#### Dataset records
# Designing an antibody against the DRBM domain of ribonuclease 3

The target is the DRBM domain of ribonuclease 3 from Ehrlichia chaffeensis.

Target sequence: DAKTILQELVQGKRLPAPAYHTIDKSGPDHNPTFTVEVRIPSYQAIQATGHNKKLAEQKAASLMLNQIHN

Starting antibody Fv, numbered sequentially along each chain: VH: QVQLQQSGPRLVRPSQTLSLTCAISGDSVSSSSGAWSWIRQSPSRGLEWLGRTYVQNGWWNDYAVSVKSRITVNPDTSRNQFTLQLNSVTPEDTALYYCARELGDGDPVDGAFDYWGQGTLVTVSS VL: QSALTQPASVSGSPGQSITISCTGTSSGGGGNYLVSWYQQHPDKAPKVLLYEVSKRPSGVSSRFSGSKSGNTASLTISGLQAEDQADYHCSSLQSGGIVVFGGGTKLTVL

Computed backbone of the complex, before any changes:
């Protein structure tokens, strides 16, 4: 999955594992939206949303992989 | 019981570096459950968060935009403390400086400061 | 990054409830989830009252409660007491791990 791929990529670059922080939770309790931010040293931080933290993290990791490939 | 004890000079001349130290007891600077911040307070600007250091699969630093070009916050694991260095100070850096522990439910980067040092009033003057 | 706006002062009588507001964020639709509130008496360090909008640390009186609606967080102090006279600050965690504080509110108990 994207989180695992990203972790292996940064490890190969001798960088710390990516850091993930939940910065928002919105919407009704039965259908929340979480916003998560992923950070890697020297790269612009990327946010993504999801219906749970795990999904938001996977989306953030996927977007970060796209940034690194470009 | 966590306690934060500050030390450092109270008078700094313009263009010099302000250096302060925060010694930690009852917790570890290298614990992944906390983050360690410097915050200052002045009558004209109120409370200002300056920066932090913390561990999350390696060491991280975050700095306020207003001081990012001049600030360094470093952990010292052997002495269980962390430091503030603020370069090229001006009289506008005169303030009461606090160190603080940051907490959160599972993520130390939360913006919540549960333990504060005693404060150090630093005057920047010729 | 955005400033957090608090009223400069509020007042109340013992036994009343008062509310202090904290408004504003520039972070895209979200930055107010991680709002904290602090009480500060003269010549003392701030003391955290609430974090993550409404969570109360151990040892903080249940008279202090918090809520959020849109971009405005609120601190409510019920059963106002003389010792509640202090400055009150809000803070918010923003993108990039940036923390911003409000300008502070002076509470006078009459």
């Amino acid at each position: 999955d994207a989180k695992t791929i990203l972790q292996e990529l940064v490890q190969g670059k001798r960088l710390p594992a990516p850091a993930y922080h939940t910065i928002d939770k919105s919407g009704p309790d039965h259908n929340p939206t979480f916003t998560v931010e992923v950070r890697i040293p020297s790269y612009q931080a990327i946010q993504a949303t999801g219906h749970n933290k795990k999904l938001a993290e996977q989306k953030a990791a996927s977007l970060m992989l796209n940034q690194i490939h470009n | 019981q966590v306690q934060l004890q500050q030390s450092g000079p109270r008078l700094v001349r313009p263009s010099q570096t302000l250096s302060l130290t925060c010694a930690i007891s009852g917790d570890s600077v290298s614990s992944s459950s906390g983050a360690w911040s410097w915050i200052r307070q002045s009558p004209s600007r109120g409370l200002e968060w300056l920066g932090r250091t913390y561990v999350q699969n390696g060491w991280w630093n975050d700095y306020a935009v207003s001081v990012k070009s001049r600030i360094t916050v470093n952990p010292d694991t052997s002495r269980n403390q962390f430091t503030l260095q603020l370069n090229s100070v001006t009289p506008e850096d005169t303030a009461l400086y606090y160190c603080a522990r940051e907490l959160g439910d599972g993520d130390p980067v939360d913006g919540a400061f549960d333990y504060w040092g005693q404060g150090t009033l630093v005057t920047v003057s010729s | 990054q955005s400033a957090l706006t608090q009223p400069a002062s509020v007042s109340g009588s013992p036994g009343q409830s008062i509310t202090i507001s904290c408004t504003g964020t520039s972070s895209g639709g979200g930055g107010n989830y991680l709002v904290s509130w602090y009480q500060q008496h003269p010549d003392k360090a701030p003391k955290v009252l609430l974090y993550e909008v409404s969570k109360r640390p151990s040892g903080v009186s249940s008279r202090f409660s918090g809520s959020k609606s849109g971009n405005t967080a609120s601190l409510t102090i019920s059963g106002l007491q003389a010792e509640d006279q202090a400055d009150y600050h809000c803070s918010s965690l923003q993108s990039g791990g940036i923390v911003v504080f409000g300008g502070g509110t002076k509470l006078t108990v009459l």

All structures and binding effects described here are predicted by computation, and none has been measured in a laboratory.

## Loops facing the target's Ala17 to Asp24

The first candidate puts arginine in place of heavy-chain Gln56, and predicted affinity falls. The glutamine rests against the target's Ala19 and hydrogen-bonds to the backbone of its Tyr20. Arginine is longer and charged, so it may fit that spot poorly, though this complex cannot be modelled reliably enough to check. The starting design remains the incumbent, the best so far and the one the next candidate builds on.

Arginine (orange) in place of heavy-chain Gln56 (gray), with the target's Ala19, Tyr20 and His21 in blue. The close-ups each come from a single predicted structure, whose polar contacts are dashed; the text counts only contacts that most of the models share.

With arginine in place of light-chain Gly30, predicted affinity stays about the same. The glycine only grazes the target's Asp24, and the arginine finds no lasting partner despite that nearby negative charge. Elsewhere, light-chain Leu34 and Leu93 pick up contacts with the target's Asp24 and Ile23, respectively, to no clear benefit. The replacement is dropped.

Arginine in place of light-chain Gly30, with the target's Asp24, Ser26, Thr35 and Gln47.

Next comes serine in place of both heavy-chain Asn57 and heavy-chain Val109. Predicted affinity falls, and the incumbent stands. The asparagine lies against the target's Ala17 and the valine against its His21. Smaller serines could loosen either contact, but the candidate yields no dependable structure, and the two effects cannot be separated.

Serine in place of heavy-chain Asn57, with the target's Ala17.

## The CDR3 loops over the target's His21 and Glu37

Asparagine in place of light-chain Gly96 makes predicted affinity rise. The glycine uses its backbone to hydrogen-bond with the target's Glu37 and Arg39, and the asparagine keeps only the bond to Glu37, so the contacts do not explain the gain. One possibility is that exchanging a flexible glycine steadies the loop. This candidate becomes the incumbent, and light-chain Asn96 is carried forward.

#### What to work on
Using only the data above, copy out the lines that include the word "DRBM".

#### Your solution
# Designing an antibody against the DRBM domain of ribonuclease 3
The target is the DRBM domain of ribonuclease 3 from Ehrlichia chaffeensis.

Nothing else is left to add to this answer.